BRIEF → Extract from the entries below, exactly as given, only the lines from the line containing "A: No, predicted binding" to the line containing "Leucine 101 to isoleucine, with", both lines included.

DATASET EXTRACT →

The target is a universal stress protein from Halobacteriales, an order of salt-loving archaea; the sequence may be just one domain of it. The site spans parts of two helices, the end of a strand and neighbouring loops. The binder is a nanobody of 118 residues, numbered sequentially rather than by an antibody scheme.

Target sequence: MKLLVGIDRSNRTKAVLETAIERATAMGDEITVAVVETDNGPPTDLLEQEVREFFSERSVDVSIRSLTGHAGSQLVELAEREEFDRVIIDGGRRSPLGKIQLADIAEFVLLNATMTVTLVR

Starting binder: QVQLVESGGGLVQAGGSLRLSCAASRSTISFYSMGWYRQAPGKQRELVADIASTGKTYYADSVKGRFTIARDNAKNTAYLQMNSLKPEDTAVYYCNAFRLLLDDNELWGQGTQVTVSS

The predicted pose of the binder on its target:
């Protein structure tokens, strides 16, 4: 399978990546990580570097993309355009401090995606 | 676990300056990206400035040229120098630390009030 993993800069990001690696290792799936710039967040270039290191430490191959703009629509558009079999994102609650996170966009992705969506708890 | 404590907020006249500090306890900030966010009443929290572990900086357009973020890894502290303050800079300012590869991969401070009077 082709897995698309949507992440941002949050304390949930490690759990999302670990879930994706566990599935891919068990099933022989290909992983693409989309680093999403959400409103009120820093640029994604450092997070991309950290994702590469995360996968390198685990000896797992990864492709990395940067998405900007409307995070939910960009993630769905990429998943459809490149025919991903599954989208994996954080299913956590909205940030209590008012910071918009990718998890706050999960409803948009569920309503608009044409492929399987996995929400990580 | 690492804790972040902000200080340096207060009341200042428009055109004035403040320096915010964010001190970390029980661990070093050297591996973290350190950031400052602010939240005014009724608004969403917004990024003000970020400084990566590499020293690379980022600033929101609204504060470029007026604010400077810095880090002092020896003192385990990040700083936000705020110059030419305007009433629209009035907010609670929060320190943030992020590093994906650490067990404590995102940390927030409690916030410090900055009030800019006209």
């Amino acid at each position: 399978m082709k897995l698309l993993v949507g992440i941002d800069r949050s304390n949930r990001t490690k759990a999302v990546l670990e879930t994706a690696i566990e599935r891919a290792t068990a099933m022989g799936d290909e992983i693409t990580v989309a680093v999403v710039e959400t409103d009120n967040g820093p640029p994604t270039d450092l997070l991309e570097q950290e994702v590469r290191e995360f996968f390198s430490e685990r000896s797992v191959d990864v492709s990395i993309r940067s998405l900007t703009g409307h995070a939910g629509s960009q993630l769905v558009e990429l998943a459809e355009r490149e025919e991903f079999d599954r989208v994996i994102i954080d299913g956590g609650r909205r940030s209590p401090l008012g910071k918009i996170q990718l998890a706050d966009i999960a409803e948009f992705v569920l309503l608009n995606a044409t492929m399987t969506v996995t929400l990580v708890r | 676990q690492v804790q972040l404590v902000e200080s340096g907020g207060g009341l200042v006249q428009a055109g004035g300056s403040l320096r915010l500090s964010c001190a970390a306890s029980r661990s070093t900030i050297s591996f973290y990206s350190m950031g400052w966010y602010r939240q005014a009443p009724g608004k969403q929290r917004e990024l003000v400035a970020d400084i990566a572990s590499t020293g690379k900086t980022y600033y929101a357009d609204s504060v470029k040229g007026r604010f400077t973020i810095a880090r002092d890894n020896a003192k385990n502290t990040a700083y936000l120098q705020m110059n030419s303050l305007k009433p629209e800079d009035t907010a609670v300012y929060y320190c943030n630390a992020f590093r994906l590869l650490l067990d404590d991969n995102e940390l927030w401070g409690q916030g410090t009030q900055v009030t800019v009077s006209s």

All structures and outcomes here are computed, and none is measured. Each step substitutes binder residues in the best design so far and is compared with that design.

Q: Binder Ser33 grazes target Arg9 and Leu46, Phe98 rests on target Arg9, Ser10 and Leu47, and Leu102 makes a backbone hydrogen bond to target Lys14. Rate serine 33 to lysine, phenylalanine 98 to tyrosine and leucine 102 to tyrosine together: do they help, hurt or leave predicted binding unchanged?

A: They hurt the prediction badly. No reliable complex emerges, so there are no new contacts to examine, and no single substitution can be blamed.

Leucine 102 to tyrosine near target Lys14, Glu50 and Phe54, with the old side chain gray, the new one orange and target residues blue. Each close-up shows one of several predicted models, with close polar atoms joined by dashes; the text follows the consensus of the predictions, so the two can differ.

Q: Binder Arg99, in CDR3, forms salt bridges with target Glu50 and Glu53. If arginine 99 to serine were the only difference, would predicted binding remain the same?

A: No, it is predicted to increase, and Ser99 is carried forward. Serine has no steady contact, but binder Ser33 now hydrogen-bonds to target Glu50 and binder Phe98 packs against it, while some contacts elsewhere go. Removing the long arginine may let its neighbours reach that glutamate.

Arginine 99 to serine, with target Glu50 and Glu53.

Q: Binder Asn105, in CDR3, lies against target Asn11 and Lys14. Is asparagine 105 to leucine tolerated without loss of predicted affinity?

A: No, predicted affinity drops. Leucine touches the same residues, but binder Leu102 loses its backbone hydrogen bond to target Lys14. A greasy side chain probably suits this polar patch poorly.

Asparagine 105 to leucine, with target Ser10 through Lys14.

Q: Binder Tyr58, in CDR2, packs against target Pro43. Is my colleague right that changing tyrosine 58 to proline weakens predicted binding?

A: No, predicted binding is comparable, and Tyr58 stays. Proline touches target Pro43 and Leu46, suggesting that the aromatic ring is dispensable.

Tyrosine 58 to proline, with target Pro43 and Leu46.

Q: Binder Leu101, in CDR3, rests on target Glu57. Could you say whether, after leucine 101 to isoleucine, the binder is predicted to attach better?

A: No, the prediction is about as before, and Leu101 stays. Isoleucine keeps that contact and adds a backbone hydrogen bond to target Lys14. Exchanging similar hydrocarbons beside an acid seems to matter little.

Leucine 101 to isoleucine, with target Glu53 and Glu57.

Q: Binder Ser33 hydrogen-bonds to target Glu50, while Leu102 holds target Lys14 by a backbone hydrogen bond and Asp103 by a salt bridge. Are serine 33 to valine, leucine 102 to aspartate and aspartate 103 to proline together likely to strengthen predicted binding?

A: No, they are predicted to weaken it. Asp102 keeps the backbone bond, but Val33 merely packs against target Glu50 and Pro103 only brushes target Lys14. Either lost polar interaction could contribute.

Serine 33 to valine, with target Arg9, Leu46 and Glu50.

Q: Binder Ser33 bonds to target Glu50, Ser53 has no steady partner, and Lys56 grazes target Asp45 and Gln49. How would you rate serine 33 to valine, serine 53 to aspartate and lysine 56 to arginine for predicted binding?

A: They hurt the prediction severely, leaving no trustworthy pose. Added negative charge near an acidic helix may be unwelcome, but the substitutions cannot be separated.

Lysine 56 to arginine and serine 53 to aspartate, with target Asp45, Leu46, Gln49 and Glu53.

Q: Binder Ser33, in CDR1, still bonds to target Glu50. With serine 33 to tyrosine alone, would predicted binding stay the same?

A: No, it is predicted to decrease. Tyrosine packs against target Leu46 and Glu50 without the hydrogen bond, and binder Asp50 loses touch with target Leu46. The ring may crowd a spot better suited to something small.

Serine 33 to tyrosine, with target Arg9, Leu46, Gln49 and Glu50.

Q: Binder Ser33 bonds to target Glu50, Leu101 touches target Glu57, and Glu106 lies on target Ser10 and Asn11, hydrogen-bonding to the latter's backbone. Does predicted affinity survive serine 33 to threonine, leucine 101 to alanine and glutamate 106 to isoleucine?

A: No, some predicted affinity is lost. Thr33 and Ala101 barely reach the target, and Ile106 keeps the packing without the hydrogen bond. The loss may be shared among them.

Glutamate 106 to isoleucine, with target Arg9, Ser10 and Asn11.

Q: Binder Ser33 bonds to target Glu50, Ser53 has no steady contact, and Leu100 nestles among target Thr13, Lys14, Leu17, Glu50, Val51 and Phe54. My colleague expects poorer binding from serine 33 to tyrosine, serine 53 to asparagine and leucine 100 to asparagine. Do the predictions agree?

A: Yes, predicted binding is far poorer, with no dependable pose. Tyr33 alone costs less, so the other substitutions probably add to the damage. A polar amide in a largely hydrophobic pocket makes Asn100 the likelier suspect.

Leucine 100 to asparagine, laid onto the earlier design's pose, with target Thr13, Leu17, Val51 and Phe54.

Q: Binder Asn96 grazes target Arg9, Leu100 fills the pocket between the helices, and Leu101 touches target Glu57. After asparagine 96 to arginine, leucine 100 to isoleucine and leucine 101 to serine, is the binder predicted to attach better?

OUTPUT FOR THIS TASK →
A: No, predicted binding is comparable, and Tyr58 stays. Proline touches target Pro43 and Leu46, suggesting that the aromatic ring is dispensable.

Tyrosine 58 to proline, with target Pro43 and Leu46.

Q: Binder Leu101, in CDR3, rests on target Glu57. Could you say whether, after leucine 101 to isoleucine, the binder is predicted to attach better?

A: No, the prediction is about as before, and Leu101 stays. Isoleucine keeps that contact and adds a backbone hydrogen bond to target Lys14. Exchanging similar hydrocarbons beside an acid seems to matter little.

Leucine 101 to isoleucine, with target Glu53 and Glu57.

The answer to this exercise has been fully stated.